Sure there are edge cases where lower tax rates will spur investment in the business — *some* CEOs raised their hand when Gary Cohn asked if they planned increased investments when the GOP tax plan passes. [Although these may just be die-hard trickle-down guys who will SAY anything to promote corporate tax cuts] But the entire point of business’s investment (and the rational for depreciating CapEx instead of allowing full cost deduction in the first year) is that the new thing-a-ma-bob adds value to your business. My six million dollar investment makes guitars better/faster/with less human labor, thus increasing my profit margin. Said another way, CapEx is meant to increase employee productivity. Short some dramatic surge in demand … increased productivity means *fewer* employees. Not stellar economic stimulus, that.
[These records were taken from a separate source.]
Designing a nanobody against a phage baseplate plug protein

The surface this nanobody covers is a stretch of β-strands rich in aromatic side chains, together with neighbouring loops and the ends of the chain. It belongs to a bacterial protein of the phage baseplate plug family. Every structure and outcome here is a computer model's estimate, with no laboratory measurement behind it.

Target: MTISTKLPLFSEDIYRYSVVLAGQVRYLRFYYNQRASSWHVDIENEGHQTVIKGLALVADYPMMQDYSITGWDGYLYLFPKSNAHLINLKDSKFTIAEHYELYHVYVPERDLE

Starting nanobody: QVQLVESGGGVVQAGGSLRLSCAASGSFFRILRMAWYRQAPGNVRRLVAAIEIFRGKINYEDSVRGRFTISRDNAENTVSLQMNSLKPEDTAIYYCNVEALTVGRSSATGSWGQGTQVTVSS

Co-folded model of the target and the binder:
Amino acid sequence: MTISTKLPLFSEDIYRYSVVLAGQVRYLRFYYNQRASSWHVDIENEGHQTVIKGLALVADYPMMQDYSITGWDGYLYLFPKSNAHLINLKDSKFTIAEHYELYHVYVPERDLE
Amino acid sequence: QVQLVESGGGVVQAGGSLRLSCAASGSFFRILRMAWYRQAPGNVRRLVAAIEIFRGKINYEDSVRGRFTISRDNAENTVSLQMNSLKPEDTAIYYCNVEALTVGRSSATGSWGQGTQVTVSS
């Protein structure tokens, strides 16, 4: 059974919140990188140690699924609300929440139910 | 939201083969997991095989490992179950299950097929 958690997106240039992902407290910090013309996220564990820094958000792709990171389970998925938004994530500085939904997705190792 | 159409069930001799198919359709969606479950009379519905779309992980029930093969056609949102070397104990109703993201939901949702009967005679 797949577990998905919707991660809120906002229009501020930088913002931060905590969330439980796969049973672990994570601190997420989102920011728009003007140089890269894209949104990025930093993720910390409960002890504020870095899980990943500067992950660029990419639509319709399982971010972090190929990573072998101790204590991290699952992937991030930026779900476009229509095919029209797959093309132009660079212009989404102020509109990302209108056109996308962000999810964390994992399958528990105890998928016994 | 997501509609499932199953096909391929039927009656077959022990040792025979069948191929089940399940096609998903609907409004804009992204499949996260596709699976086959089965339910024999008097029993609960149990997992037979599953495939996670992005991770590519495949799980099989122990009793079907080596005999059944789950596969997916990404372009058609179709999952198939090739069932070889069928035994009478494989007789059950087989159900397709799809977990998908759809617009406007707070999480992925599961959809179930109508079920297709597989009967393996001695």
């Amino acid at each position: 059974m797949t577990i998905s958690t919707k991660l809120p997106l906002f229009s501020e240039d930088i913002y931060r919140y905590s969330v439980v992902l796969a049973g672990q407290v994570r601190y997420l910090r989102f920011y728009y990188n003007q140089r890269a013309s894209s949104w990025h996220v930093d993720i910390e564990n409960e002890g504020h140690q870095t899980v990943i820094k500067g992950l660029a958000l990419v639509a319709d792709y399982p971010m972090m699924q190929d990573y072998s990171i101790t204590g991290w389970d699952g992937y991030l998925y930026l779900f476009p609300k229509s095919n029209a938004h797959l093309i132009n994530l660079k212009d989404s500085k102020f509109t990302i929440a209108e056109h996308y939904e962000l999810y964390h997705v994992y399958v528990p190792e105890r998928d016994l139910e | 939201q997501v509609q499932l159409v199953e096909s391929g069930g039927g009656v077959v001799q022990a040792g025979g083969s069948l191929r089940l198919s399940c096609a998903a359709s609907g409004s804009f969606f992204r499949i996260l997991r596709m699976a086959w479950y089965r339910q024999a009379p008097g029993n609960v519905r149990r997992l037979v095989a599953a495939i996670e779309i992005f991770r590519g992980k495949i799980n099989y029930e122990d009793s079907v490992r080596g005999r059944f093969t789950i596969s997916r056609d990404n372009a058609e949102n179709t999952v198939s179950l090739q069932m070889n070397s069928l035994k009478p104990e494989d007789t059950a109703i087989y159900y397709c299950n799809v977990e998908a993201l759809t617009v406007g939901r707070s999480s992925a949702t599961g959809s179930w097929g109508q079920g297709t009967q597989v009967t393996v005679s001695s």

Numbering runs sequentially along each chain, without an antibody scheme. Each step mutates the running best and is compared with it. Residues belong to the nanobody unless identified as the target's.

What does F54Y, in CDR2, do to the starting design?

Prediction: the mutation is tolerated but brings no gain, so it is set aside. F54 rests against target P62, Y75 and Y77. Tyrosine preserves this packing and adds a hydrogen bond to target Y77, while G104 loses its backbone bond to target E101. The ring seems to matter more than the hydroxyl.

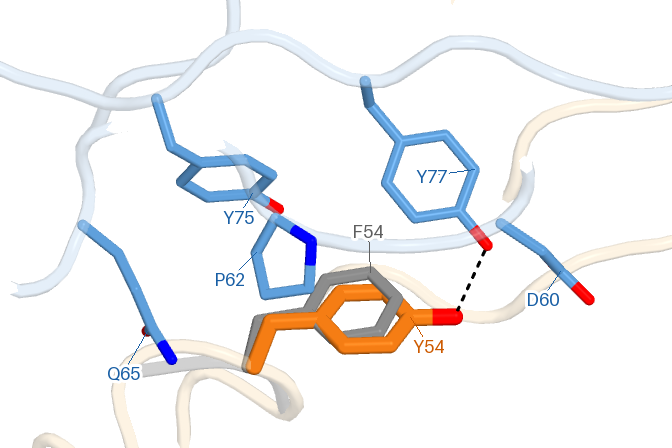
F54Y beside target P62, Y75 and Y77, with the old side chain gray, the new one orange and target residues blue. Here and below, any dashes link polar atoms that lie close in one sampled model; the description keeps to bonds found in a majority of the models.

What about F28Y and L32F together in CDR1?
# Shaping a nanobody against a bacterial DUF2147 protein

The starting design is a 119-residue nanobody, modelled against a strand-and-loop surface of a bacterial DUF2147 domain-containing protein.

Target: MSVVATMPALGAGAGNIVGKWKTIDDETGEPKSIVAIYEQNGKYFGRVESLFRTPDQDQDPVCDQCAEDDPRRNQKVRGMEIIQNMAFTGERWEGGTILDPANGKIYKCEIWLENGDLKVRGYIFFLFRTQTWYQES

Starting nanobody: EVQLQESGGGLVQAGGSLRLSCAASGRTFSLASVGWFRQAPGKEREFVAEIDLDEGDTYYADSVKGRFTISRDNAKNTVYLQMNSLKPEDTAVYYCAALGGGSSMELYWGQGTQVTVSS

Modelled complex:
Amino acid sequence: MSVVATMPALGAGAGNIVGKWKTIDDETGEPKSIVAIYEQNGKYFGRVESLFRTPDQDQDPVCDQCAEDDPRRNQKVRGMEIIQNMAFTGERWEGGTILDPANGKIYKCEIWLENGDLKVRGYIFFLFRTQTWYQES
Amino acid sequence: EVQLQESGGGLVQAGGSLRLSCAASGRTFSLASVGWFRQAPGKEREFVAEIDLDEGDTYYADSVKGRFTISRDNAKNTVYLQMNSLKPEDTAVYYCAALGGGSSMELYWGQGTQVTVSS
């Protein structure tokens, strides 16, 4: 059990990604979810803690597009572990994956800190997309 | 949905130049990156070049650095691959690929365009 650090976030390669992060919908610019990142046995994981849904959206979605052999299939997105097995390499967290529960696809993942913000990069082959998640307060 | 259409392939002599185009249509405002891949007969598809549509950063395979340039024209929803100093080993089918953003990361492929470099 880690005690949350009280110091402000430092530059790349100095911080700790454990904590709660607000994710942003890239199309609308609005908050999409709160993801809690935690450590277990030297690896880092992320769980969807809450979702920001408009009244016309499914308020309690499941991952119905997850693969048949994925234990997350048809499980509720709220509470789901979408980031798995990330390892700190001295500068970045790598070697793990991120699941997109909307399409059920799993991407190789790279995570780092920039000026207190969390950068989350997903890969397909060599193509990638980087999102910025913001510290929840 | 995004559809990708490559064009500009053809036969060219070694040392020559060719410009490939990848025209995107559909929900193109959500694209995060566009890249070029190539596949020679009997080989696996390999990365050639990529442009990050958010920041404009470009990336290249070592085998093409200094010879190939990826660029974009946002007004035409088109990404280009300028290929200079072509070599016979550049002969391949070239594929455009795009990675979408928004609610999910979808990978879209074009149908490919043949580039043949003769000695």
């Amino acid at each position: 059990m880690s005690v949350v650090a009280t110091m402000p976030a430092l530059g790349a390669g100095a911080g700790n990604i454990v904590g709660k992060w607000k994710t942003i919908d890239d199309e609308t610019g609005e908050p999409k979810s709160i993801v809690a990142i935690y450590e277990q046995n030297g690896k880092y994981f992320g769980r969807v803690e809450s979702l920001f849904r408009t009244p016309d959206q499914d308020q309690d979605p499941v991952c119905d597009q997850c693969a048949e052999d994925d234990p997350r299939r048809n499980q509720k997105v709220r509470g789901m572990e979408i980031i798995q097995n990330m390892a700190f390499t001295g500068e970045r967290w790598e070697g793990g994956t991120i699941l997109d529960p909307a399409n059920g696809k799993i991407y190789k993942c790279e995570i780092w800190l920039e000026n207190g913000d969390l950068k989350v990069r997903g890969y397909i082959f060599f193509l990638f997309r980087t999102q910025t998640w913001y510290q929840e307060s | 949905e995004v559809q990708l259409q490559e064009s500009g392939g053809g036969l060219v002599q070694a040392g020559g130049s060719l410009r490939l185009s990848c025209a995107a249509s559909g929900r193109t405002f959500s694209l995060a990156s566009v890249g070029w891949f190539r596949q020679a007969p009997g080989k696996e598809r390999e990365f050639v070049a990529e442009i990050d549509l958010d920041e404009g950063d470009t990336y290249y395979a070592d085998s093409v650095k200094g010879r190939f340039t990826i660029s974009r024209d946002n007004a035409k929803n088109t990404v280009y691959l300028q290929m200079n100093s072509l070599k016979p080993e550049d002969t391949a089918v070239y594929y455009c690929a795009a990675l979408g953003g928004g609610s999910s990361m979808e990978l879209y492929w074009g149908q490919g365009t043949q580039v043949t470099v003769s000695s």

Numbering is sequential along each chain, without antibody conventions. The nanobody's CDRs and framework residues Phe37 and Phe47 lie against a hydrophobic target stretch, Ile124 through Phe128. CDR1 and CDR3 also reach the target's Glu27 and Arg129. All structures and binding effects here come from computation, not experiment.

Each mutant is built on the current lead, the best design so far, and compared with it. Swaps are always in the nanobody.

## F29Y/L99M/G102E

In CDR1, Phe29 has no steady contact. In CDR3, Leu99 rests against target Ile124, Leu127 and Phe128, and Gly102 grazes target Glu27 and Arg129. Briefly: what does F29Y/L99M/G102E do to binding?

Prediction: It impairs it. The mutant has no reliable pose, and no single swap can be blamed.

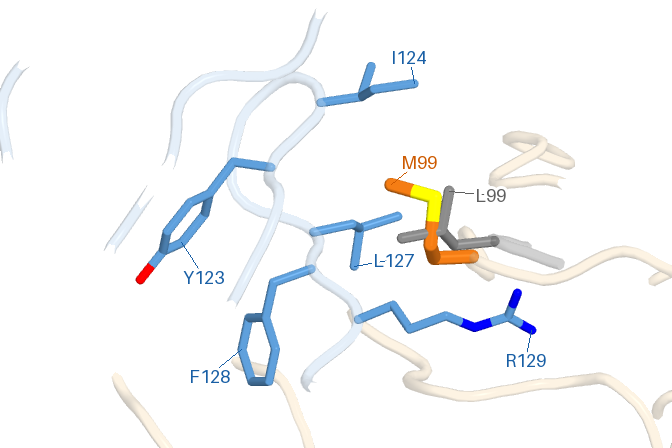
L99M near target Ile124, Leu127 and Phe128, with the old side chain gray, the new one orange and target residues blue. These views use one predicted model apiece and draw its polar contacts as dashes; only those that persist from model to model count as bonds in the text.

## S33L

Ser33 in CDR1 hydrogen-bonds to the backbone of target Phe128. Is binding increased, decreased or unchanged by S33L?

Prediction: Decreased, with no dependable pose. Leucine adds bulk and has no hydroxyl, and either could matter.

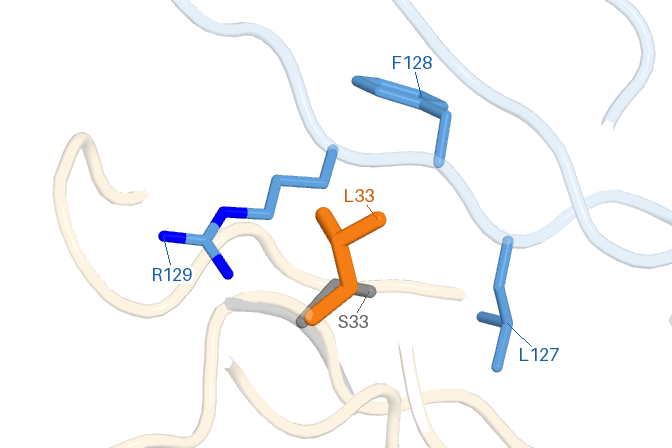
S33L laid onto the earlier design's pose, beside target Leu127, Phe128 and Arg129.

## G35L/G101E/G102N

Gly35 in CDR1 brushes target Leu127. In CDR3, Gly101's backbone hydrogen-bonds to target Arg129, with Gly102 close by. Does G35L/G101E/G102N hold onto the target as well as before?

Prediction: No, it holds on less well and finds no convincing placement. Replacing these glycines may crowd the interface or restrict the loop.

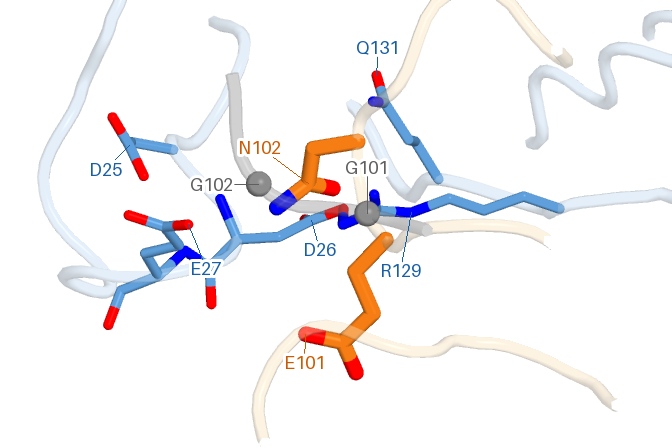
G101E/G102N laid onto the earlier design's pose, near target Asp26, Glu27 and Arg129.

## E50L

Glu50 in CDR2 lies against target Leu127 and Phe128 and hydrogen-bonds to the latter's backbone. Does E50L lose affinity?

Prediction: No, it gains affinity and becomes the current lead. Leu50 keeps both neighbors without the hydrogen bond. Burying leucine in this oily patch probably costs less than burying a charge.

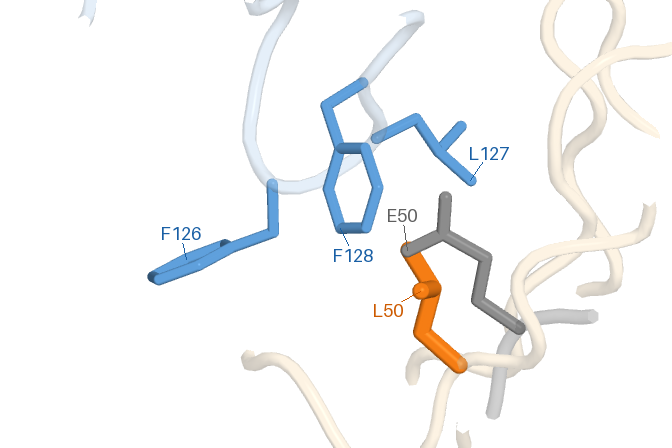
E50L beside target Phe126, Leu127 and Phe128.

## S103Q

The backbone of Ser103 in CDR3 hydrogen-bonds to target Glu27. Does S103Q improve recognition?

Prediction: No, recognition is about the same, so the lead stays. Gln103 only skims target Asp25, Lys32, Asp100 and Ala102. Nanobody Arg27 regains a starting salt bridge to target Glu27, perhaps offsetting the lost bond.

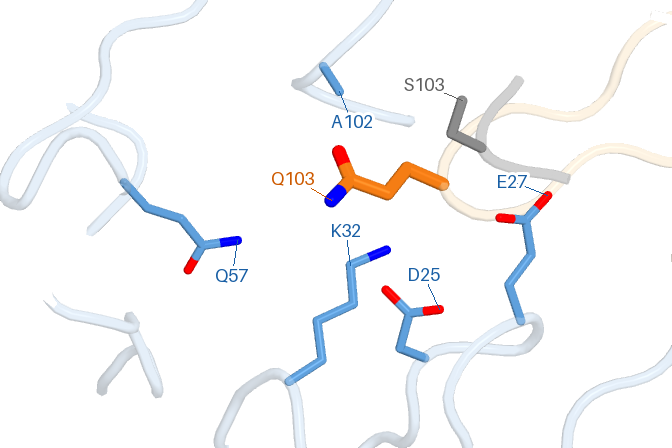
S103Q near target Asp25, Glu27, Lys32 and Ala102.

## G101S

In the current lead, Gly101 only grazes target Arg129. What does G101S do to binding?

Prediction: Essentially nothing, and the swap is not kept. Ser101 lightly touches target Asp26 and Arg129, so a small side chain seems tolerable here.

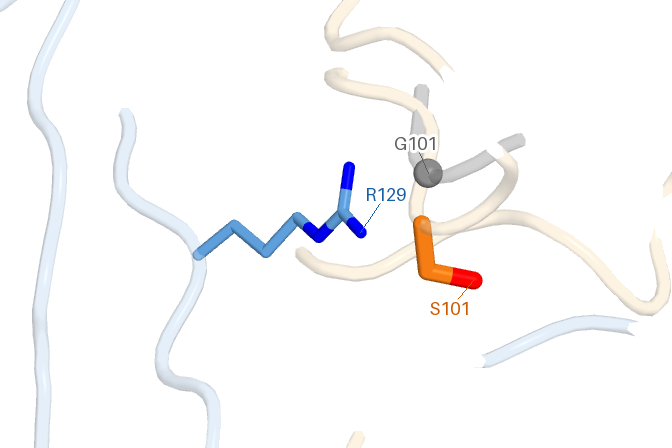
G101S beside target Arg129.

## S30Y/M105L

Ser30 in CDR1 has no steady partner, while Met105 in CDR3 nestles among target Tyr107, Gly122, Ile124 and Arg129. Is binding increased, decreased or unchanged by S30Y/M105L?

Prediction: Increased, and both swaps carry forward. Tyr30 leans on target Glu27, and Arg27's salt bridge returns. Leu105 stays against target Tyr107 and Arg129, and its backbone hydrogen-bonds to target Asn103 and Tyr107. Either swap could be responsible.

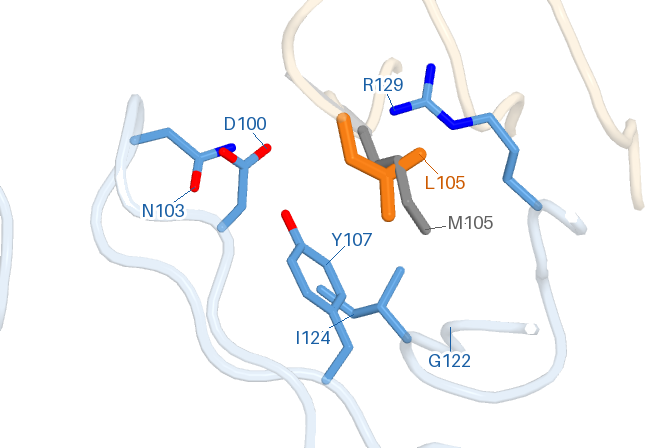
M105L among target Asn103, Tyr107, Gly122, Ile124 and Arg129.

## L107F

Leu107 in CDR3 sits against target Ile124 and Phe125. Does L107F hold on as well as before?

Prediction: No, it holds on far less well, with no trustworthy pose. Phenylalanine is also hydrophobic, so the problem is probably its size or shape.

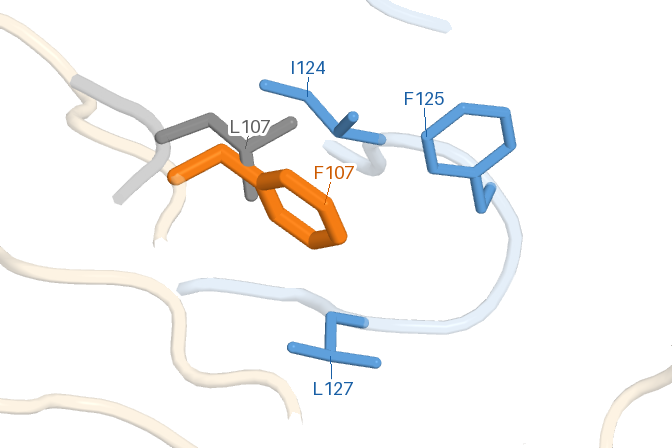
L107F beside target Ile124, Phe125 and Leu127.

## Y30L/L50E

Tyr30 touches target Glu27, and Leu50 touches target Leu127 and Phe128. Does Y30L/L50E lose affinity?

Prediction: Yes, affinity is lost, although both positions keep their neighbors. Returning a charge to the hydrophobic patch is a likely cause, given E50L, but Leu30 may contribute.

Corporate Tax Rate Bullshit

The most nonsensical bit about the trickle down sales pitch is that few trot out GE as an example of a company being helped by corporate tax cuts. These cuts are going to help all sorts of small businesses, farms, etc. The corporate tax rate is not a flat 35% unless your business makes over 18,333,333$! On the low end, the rate is 15% of taxable income <=50,000$. 50k may not seem like a lot of money for a business, but small/medium c-corp entities don’t pay taxes on their receipts. They pay tax on their *profits*.

This is the problem I had with not-a-Joe the not-a-plumber’s question to Obama years ago. Buy a plumbing company that runs two million dollars in receipts a year. You’ve got 20 people working for 50k a year and that’s a mil deducted right there. Petrol for your trucks, vehicle maintenance, office supplies, advertising. Bring an accountant on staff (their salary is deductible too) and you can get into the whole amortization/depreciation adventure when you expand your building or buy new vehicles. You’re not paying taxes on two million dollars @ 35 (or whatever) %. You’re paying whatever personal income rate on the money you pay yourself and the business is probably paying about 20k on 100k in profits. 20k is a lot of money too, but it’s 20% of the 100k in profits. And if you want to pay less in corporate taxes, you know an easy way to do that that also benefits your company? Hire another dude, invest in some energy efficient building enhancements … turn that profit into deductible expenses.

On Corporate Tax Rates

Sean Spicer, at his non-televised press briefing yesterday, seems to ignore the same basic fundamental of corporate tax calculations: “I’ve talked to several CEOs and business leaders in the past couple of weeks about tax reform, and it’s amazing how many of them tell you that they pay the 35 percent rate. And you say to them, what will you do if that rate drops? And the number-one thing they talk about is they’re going to invest and build more in their company. And I think that’s what we need to do.”

This tells me exactly what the current administration wants from corporate tax reform — not something that would help small businesses. They want to help enormous corporations that actually benefit from lowering the top level US corporate tax rate. Companies sheltering money overseas or investing overseas.